The 384 package is definitly the best value for money - and if you lucky you could find yourself getting 512 speeds

I have used it for 6 months now and other than one period of about 10 days when my speed on the speedtests dropped to about 40kB/s I have averaged between 52 and 57kB/s
 
brendon9x said:
This is a South African fallacy. I lived in the UK for four years and have had ADSL over there for 3 and my experience was that the speed was almost always as advertised. These tests only show a two week period, but in that time best effort equates to "about 10% of the time".
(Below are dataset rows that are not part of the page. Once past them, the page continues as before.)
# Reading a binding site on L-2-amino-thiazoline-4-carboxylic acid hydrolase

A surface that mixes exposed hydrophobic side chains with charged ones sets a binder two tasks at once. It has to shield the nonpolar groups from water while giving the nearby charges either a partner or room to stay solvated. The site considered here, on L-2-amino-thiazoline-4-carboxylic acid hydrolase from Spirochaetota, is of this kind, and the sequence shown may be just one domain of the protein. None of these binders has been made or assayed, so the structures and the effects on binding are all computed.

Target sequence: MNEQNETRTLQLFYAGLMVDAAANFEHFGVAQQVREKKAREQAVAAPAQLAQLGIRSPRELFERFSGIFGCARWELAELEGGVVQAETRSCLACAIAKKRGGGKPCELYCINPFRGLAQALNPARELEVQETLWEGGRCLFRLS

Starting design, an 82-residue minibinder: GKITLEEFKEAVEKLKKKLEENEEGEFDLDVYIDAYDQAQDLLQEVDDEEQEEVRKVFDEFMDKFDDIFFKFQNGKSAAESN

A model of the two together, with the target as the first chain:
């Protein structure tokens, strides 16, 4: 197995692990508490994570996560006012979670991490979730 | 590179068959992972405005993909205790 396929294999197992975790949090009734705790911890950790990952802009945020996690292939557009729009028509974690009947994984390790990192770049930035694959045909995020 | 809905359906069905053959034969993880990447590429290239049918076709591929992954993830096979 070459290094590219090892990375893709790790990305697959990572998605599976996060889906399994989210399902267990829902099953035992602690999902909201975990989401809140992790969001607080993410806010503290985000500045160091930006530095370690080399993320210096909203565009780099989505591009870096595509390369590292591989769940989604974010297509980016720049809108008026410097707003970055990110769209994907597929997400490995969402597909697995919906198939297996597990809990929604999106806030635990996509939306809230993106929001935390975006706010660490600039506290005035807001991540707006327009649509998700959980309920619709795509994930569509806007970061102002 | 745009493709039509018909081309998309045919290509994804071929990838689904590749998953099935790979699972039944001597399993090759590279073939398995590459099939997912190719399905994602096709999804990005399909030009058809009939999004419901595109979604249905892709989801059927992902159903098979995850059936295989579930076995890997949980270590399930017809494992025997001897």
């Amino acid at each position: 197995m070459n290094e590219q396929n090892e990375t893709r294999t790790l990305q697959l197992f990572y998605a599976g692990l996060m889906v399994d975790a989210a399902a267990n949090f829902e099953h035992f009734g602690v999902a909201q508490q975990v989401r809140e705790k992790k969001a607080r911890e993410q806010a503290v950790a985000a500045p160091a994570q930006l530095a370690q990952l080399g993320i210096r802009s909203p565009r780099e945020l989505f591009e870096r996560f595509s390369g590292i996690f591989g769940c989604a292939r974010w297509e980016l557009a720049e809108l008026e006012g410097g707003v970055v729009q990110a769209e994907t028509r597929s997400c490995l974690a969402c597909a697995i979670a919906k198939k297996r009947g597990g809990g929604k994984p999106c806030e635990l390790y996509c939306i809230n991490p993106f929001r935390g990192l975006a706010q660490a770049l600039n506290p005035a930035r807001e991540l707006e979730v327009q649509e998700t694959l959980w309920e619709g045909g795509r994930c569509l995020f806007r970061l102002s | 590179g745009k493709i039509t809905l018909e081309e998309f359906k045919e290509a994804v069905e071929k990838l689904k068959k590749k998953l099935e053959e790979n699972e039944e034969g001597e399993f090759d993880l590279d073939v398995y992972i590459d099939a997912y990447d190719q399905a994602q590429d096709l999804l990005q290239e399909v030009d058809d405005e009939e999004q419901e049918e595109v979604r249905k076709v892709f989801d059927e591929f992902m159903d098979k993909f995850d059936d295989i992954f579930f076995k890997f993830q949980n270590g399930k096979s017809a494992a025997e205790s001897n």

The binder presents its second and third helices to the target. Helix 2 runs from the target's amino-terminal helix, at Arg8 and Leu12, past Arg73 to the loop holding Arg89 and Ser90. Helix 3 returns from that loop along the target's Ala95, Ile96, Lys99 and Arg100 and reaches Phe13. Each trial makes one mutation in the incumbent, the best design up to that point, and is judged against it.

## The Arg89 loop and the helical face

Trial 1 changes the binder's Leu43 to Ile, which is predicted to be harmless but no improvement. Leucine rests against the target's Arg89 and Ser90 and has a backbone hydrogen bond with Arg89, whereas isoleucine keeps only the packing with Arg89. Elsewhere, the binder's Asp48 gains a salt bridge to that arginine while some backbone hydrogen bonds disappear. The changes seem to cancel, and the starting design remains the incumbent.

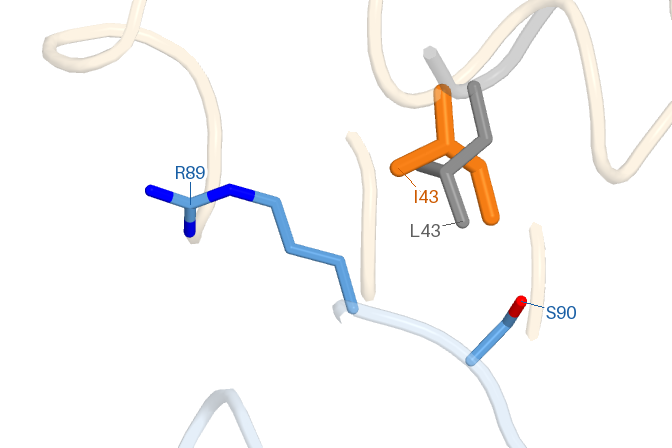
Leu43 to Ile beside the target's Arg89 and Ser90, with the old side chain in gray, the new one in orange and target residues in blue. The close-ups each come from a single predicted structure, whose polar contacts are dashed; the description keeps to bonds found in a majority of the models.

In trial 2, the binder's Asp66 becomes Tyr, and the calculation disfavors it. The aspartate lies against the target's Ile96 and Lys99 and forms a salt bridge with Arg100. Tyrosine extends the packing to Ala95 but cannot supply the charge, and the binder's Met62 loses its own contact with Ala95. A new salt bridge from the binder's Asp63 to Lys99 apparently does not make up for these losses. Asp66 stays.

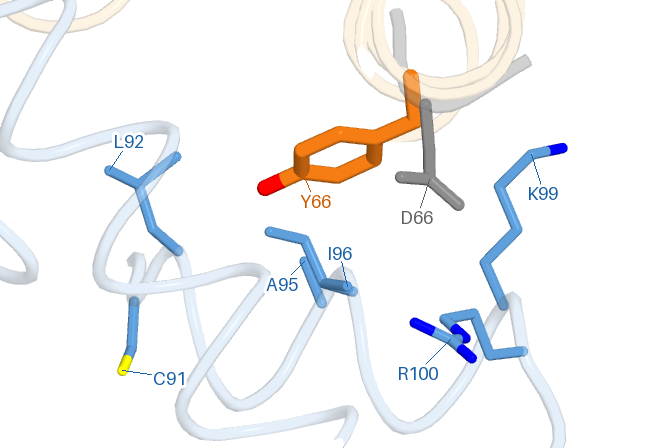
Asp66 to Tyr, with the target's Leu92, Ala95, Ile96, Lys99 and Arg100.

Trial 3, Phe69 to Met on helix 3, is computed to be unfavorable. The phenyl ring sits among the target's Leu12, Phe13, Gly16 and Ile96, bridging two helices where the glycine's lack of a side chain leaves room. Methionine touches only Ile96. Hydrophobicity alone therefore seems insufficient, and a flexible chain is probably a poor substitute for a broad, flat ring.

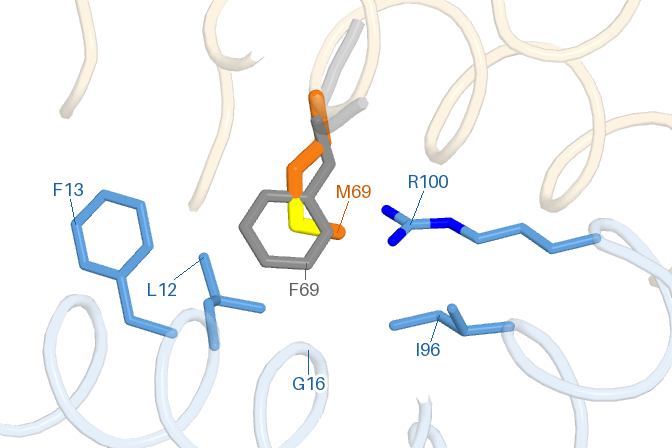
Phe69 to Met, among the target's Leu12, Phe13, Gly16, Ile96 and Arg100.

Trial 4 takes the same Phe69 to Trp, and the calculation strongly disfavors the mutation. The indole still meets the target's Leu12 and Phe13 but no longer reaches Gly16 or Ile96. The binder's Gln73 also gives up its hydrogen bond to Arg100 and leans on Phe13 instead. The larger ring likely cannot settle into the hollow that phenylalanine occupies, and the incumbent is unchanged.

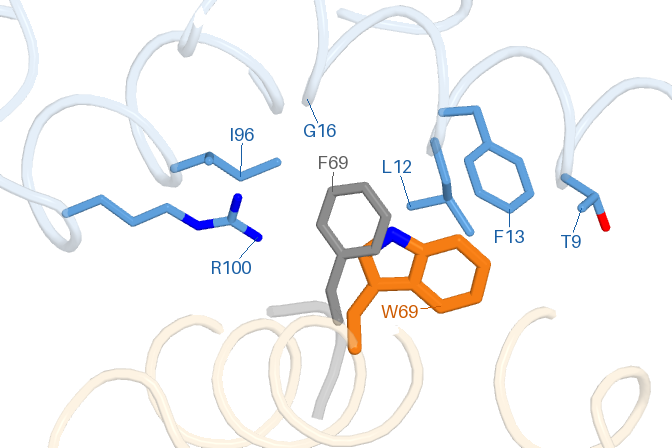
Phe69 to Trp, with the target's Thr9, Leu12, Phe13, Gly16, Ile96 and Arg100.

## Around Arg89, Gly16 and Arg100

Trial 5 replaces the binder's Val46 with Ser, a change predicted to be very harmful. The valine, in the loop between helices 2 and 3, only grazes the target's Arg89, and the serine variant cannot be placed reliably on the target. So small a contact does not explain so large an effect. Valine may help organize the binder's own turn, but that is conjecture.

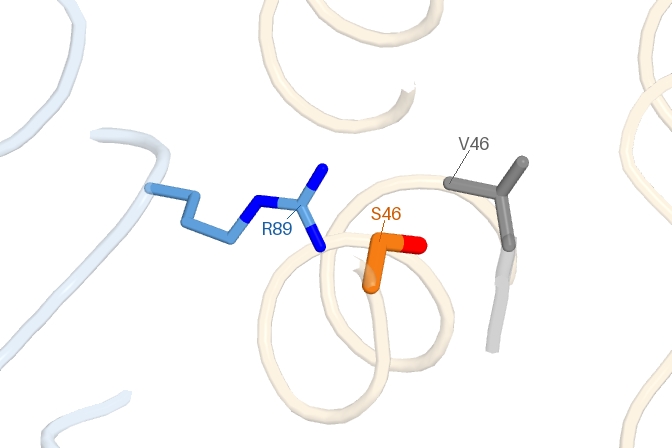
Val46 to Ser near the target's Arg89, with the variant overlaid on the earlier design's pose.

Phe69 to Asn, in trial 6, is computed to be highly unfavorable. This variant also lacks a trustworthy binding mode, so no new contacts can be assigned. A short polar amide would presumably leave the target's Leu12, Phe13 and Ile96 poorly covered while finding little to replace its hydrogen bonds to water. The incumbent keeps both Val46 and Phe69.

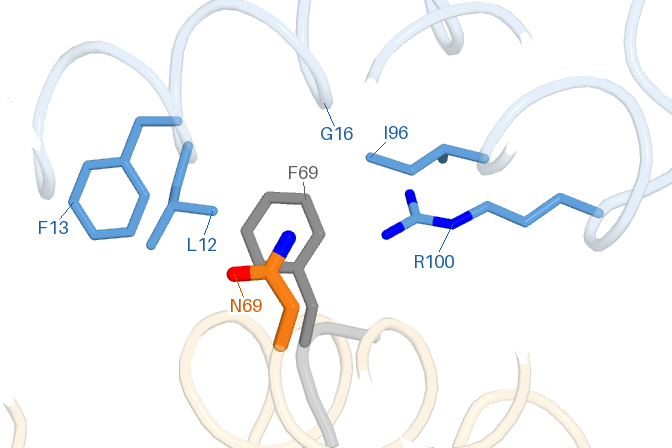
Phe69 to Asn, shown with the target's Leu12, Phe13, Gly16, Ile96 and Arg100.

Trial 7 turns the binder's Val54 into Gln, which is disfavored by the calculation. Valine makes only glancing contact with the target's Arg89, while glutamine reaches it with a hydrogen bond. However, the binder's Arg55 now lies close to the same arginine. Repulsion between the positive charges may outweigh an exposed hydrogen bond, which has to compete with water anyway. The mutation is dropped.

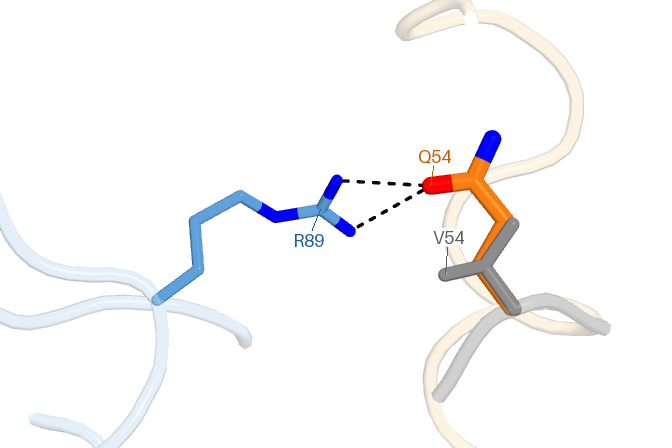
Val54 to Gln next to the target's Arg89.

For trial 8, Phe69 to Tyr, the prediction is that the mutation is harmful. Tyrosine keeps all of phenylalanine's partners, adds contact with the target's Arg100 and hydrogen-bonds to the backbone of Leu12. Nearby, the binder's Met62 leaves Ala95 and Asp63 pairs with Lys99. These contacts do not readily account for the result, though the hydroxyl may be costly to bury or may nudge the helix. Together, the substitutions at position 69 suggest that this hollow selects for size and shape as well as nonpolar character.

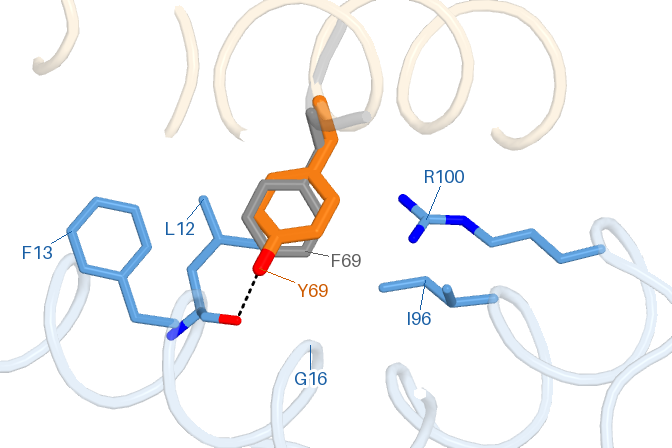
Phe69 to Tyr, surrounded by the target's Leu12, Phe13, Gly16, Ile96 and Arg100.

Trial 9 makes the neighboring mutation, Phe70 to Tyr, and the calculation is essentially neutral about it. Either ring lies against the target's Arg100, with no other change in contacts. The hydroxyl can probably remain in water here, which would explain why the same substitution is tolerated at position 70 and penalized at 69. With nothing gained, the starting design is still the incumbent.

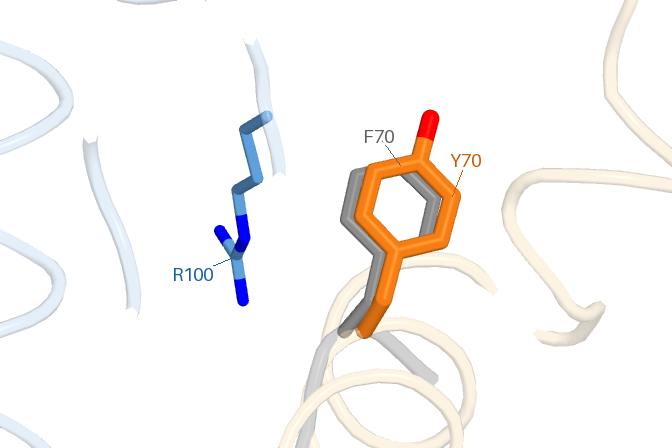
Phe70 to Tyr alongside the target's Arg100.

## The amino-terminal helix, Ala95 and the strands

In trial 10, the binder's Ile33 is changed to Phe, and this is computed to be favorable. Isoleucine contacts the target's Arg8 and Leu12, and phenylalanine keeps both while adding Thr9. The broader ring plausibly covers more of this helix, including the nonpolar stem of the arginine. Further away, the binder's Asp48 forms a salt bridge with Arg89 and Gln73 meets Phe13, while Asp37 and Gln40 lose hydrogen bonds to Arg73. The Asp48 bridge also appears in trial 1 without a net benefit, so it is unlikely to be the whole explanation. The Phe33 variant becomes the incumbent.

That site (tcpiq) makes interesting reading. You can compare South Africa to other countries. Try and and find a country with a worse average download speed. Really, its quite difficult. I was quite surprised to find that Afghanistan, Ghana, Egypt and Iraq have higher average download speeds. I'll concede that this benchmark isn't scientific and not everyone will believe it. But it does largely coincide with my subjective perceptions and many other users.

Regards,
Brendon.

south africans are being all types of ripped off but not enough people (with the correct skin colour) are compalining.
 
The nice lady from Telkom phoned me as well, wanting to inform me of their new 'fast' service. To this I replied that I mainly use the service for international browsing and gaming and asked her if she (Telkom) can guarantee me faster speeds on this new service.

She politely said no and went away....
 
I must say the 1024k service for me is exactly double the speed of my 512k, but I only get those speeds using a download manager that makes several connections to the same site. One connection gets slightly faster than a 512k line.